Kibrin sebepleri şunlardır:
1- İlim sahibi olup, bu özelliği üstün görmek,
2- Çok ibadet yapmak ve züht ile büyüklenmek,
3- Soy ve sülale ile büyüklenmek,
4- Güzellik/yakışıklılık ile büyüklenmek,
5- Zenginlik ile büyüklenmek,
6- Kuvvet ile büyüklenmek,
7- Kendisinin emrinde olanlarla (köle, hizmetçi, işçi vs.) büyüklenmektir.
Gazâlî’ye göre kibrin üç derecesi vardır:
1-Birincisi, Allah’a karşı olan kibirdir. Tanrılık iddiasında bulunmak gibi.
2- İkincisi Hz. Muhammed’e karşı olan kibirdir. “O da bizim gibi sıradan bir insandır, peygamber olduğuna inanmıyorum”demek gibi.
3-Üçüncüsü, insanlara karşı büyüklenmektir.

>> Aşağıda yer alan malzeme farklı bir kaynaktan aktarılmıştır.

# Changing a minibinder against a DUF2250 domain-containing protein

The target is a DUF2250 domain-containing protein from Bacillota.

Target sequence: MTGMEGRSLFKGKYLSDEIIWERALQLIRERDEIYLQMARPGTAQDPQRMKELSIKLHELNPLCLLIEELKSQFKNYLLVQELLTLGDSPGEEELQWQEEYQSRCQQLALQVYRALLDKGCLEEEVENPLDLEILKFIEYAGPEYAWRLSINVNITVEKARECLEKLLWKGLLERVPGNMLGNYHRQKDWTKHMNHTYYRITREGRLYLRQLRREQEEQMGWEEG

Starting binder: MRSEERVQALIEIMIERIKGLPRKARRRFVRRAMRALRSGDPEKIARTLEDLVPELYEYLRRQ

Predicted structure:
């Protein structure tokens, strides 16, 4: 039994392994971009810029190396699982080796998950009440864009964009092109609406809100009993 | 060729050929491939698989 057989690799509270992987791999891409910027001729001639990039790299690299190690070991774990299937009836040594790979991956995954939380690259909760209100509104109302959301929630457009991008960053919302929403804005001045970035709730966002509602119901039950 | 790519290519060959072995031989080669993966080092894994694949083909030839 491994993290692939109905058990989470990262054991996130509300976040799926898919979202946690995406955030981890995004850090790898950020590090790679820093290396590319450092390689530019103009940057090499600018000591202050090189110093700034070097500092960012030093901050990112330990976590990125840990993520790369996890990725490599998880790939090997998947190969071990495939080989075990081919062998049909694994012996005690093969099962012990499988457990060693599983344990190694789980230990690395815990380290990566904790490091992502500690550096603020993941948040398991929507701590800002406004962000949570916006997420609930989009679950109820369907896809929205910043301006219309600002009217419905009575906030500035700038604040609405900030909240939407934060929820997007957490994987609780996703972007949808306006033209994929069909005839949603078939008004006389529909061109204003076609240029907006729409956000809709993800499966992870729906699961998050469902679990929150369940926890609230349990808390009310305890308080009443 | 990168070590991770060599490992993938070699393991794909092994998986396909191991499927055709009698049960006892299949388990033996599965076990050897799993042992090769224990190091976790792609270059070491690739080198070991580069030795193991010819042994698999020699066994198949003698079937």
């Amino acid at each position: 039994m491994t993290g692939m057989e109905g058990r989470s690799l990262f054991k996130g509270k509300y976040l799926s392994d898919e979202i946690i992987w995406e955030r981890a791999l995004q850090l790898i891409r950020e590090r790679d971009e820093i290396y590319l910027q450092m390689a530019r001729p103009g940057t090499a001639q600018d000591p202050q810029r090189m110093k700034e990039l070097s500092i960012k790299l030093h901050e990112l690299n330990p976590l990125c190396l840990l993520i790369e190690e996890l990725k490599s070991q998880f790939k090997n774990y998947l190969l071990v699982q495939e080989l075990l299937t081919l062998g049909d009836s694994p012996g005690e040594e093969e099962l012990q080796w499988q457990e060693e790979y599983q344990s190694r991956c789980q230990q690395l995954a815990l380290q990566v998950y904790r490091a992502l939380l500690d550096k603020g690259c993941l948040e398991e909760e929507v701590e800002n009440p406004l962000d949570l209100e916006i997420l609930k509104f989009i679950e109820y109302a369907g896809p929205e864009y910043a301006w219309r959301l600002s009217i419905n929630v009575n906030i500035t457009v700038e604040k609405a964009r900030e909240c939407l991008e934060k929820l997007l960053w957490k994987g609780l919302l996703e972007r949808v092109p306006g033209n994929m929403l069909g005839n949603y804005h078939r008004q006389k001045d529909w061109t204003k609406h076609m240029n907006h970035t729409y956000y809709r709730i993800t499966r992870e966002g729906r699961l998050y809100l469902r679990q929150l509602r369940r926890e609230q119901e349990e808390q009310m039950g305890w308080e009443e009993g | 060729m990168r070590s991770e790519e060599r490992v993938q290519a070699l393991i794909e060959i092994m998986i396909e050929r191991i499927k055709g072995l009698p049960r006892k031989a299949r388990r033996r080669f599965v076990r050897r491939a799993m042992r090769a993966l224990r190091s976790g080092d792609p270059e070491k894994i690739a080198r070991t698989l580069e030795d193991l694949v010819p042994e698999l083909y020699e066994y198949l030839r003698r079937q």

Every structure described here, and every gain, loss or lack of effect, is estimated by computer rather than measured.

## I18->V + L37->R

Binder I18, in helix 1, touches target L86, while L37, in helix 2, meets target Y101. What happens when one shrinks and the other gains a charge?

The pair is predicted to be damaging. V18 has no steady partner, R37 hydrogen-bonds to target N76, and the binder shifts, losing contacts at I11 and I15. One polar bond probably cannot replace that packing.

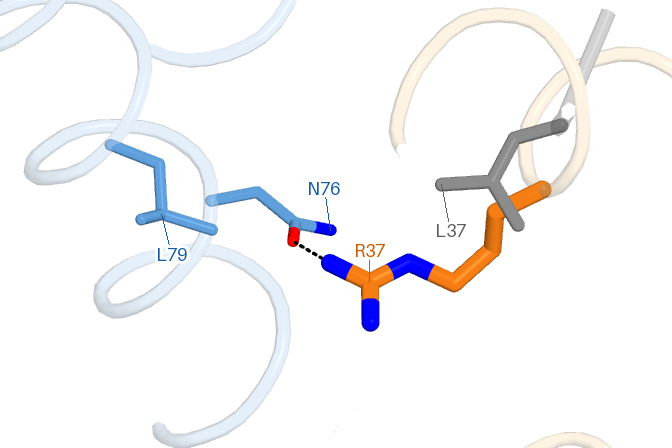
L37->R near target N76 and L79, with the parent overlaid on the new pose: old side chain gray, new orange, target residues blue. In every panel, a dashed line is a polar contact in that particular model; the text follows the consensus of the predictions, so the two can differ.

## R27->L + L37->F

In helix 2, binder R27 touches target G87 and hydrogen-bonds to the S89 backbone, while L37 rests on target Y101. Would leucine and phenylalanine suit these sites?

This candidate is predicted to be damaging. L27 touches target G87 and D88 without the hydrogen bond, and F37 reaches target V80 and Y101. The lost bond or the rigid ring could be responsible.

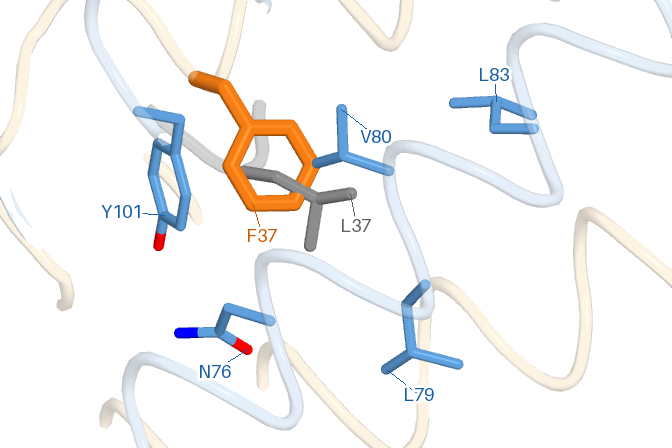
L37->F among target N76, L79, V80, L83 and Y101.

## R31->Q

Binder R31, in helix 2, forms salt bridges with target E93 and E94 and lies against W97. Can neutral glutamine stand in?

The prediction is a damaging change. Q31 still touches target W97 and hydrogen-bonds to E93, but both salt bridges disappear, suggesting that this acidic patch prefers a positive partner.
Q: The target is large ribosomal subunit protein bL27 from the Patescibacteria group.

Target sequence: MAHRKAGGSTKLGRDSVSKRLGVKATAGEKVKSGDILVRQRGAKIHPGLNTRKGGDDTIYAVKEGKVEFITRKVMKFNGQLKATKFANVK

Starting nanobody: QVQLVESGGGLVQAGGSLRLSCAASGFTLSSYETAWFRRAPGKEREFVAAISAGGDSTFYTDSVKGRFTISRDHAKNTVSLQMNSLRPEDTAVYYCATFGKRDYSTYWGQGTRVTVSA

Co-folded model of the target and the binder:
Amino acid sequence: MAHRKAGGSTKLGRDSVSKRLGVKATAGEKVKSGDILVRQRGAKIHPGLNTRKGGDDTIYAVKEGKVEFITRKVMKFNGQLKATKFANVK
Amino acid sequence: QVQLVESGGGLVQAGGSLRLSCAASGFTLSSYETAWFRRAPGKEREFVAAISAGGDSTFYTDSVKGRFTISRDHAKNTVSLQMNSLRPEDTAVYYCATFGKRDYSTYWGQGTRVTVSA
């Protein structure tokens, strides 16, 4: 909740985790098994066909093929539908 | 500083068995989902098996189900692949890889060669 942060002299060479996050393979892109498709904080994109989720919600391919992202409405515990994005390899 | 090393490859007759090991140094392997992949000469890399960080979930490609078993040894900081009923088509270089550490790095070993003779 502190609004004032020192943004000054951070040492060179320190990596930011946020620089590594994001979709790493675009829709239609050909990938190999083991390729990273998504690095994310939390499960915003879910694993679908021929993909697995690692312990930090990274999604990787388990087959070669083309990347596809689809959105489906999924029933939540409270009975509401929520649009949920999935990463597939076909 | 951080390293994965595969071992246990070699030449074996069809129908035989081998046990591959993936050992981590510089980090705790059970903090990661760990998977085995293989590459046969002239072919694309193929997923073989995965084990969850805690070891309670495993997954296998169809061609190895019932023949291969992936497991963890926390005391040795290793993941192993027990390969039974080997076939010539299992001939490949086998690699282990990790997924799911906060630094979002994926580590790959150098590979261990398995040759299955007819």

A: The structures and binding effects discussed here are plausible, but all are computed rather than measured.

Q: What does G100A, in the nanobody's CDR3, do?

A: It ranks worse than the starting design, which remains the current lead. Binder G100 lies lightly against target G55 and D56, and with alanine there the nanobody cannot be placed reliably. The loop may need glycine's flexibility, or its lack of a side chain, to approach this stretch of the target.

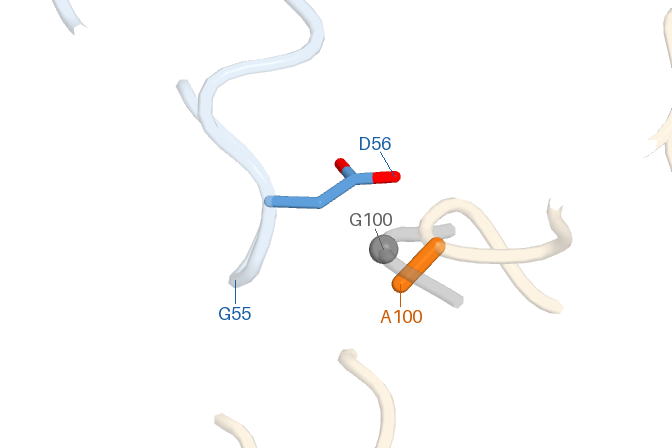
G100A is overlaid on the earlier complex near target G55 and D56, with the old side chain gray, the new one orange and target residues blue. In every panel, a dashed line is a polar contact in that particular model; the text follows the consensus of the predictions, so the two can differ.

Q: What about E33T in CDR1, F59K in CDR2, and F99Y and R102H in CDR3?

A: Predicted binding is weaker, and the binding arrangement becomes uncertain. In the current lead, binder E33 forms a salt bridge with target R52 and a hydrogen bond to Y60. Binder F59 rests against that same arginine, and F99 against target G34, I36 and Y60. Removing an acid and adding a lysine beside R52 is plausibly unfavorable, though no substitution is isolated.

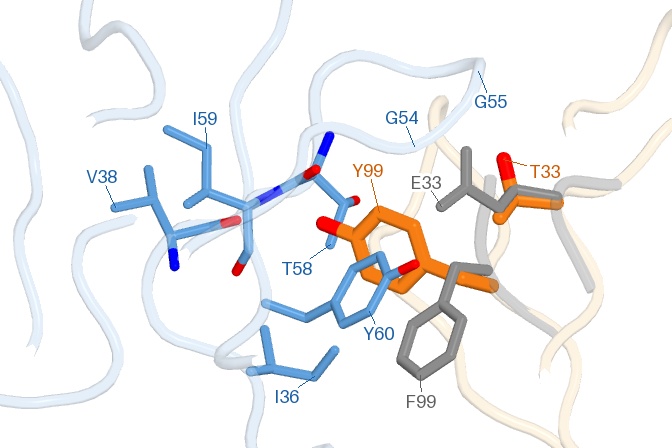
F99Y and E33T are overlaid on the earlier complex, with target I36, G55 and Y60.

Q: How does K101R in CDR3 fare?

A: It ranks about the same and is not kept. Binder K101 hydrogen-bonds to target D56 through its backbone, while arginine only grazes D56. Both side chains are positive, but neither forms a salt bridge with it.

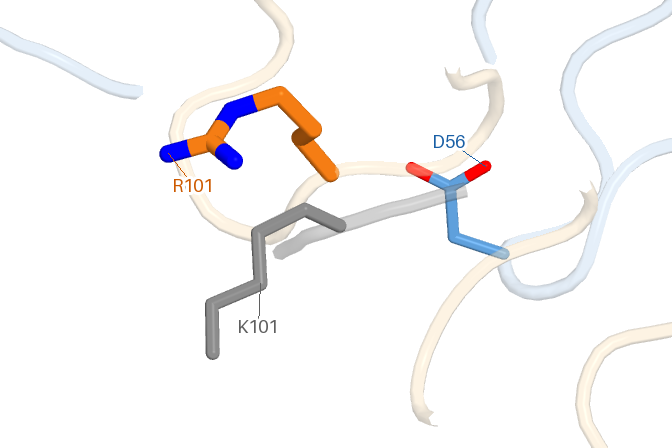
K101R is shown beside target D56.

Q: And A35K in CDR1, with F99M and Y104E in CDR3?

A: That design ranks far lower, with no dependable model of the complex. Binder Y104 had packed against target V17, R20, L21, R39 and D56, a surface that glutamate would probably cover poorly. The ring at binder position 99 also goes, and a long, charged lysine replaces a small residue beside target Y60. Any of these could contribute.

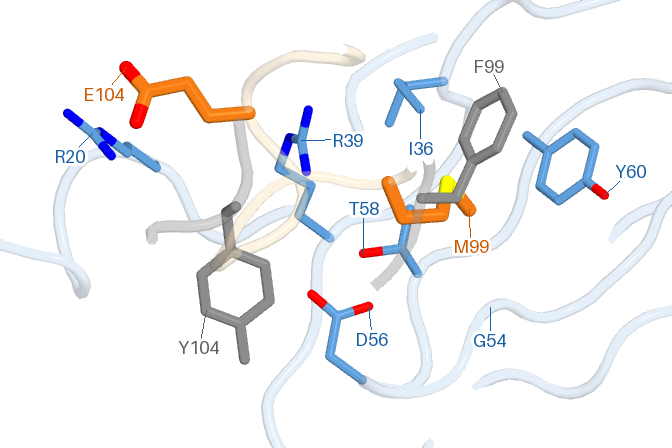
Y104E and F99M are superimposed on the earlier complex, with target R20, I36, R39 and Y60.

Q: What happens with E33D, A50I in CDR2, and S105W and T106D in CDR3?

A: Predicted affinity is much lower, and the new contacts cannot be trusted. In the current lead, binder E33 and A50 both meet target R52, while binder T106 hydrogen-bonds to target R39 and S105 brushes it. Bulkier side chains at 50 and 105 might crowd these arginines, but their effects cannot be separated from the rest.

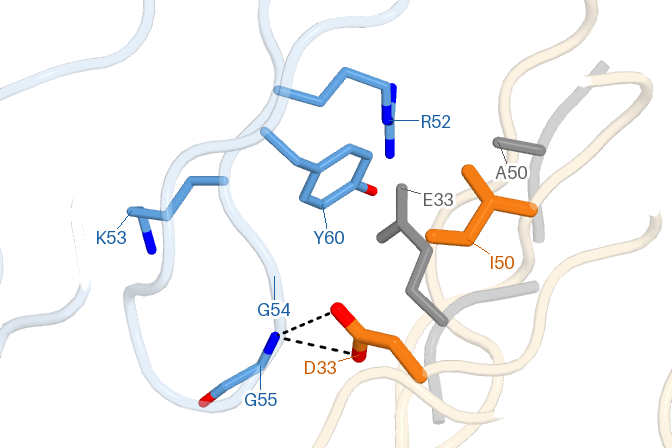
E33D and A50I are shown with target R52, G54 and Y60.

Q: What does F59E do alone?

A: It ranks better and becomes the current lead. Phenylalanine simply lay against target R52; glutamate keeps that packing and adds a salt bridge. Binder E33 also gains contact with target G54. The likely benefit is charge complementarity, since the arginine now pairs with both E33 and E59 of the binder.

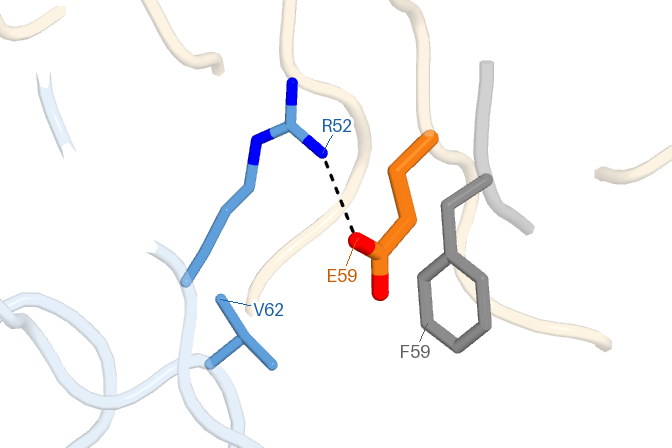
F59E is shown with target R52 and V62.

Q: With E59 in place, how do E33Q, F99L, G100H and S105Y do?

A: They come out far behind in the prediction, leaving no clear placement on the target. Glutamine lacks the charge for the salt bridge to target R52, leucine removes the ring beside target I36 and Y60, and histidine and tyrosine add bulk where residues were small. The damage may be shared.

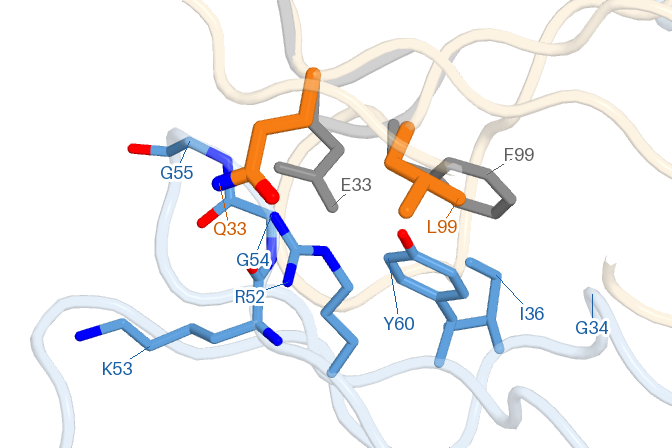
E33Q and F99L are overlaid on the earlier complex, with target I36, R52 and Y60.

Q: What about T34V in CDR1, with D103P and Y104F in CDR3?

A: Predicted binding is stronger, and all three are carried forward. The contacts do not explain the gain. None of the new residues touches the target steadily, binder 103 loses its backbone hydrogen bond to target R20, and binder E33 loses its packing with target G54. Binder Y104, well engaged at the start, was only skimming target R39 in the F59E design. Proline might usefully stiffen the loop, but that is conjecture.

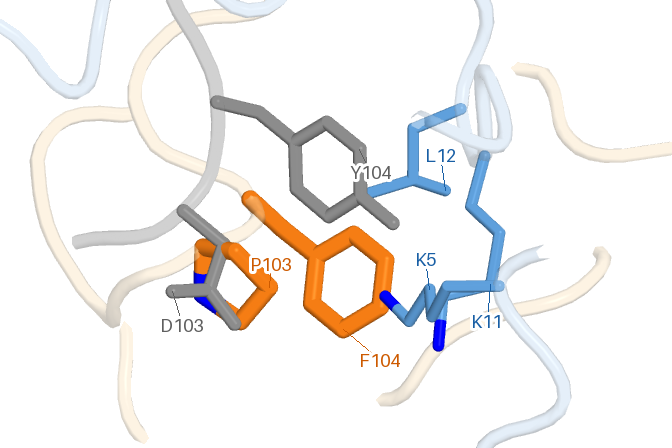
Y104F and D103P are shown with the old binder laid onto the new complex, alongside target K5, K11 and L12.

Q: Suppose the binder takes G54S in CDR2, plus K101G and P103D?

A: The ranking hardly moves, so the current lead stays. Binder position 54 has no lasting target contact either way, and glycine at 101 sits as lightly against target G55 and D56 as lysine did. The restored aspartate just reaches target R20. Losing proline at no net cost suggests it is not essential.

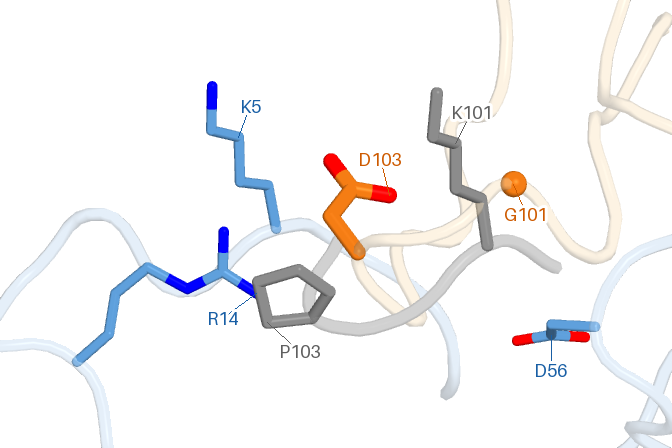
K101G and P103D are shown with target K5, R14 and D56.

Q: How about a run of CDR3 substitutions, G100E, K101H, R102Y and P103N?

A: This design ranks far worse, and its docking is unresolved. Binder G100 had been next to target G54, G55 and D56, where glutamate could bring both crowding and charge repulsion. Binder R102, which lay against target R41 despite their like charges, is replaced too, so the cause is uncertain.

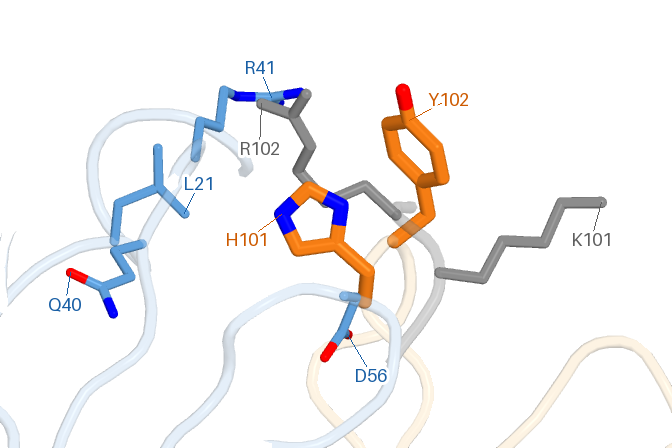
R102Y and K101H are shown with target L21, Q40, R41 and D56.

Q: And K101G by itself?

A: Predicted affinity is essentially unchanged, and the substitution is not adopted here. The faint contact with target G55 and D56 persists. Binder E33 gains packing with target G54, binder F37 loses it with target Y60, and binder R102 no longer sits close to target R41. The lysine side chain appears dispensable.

Gazâlî, kibrin tedavisini şöyle açıklar:
Birey, her şeyden önce kendi eksikliklerinin farkında
olmalıdır. İnsan (ölüm, hastalık vs. gibi) bazı durumlarda yetersiz
olduğunu düşünmelidir. Başka insanlara muhtaç olabileceğini bilmelidir.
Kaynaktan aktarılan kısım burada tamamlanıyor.